Nos últimos dias, a imprensa nacional tem veiculado reportagens referentes ao projeto de lei do presidente da Câmara Federal, Aldo Rebelo (PCdoB-SP), que prevê a obrigatoriedade de adição de fécula/amido de mandioca na farinha destinada ao pão francês. Alguns entrevistados têm tentado denegrir a imagem dos deputados que integram a comissão especial destinada a proferir parecer sobre o projeto de lei, alegando que 80% deles têm ligação com o setor da mandioca. Afirmamos, com segurança, que se está tentando confundir e manipular a opinião do consumidor.

Devemos esclarecer que não temos conhecimento de nenhum deputado que tenha, ou teve, qualquer ligação com o setor.

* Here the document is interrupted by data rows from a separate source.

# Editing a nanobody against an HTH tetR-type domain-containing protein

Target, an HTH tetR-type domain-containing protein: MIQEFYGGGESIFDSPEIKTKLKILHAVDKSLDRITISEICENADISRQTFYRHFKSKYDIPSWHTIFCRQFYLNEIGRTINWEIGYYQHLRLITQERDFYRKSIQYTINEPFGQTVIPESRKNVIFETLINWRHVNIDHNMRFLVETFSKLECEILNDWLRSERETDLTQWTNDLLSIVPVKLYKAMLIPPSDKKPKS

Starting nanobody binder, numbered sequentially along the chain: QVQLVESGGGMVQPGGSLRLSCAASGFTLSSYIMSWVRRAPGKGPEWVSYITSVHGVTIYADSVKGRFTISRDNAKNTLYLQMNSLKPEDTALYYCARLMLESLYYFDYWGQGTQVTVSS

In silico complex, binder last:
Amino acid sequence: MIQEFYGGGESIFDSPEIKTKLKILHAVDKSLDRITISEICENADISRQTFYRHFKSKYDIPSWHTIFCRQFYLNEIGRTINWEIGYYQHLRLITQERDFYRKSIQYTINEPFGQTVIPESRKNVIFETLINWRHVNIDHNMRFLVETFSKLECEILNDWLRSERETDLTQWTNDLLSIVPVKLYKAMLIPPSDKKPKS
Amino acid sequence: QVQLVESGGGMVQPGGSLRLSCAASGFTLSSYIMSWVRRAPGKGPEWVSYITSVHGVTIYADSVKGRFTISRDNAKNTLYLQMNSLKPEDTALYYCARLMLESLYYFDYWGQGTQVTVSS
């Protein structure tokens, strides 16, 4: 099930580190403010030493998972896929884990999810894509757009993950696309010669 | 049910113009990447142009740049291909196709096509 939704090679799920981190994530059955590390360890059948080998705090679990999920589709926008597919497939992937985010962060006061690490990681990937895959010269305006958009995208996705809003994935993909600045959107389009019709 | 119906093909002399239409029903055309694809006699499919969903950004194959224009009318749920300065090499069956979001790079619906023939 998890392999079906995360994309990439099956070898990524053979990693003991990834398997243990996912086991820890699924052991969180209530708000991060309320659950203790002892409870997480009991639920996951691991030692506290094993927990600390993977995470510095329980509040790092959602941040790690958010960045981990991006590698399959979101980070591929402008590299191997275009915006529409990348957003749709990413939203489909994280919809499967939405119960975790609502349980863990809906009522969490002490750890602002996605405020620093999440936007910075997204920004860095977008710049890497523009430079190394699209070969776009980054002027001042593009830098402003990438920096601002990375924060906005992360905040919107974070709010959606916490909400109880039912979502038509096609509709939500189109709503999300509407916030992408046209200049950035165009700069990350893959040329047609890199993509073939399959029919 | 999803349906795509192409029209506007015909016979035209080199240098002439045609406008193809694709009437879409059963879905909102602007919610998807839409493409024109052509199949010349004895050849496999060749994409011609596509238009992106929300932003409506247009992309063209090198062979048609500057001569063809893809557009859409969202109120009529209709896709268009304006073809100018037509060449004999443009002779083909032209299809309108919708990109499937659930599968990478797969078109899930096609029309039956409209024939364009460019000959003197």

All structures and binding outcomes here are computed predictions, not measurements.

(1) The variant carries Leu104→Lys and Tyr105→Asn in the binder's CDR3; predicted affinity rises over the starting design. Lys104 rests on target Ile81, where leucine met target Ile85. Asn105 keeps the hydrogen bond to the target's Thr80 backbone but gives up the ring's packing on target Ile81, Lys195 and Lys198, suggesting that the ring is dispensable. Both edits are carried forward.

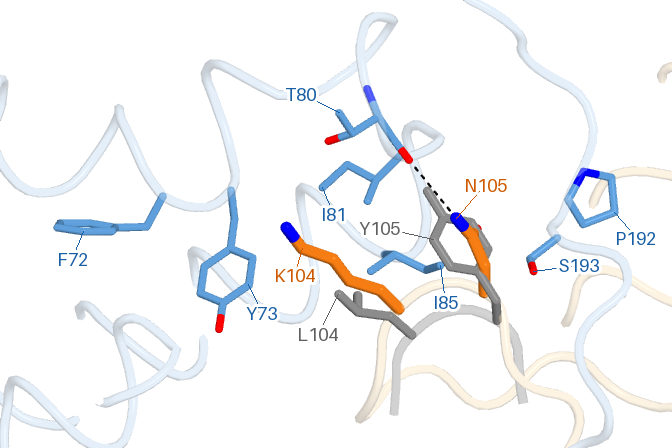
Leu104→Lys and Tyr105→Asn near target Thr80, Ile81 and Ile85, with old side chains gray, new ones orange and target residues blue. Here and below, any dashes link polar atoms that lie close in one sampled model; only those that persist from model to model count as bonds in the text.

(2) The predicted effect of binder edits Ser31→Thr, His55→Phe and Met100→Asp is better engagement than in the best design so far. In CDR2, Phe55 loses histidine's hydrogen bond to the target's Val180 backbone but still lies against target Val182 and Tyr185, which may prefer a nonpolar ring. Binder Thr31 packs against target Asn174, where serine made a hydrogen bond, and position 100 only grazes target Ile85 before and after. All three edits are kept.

Muito pelo contrário, o presidente da comissão especial, deputado federal Moacir Micheletto, que tem sua base no município de Assis Chateaubriand, se orgulha de dizer que seu município é o maior produtor de trigo do Brasil.

Assis Chateaubriand lidera a produção nacional de trigo, e, segundo dados do IBGE (Instituto Brasileiro de Geografia e Estatística), aumentou sua área cultivada em 10.000 ha, o que levou a um acréscimo de 28% na produção, fazendo com que ultrapassasse Tibagi (PR) e Palmeira das Missões (RS), os dois maiores produtores de trigo de 2004. As 96 mil toneladas produzidas em Assis Chateaubriand representam 2,06% da produção nacional e 3,47% da paranaense.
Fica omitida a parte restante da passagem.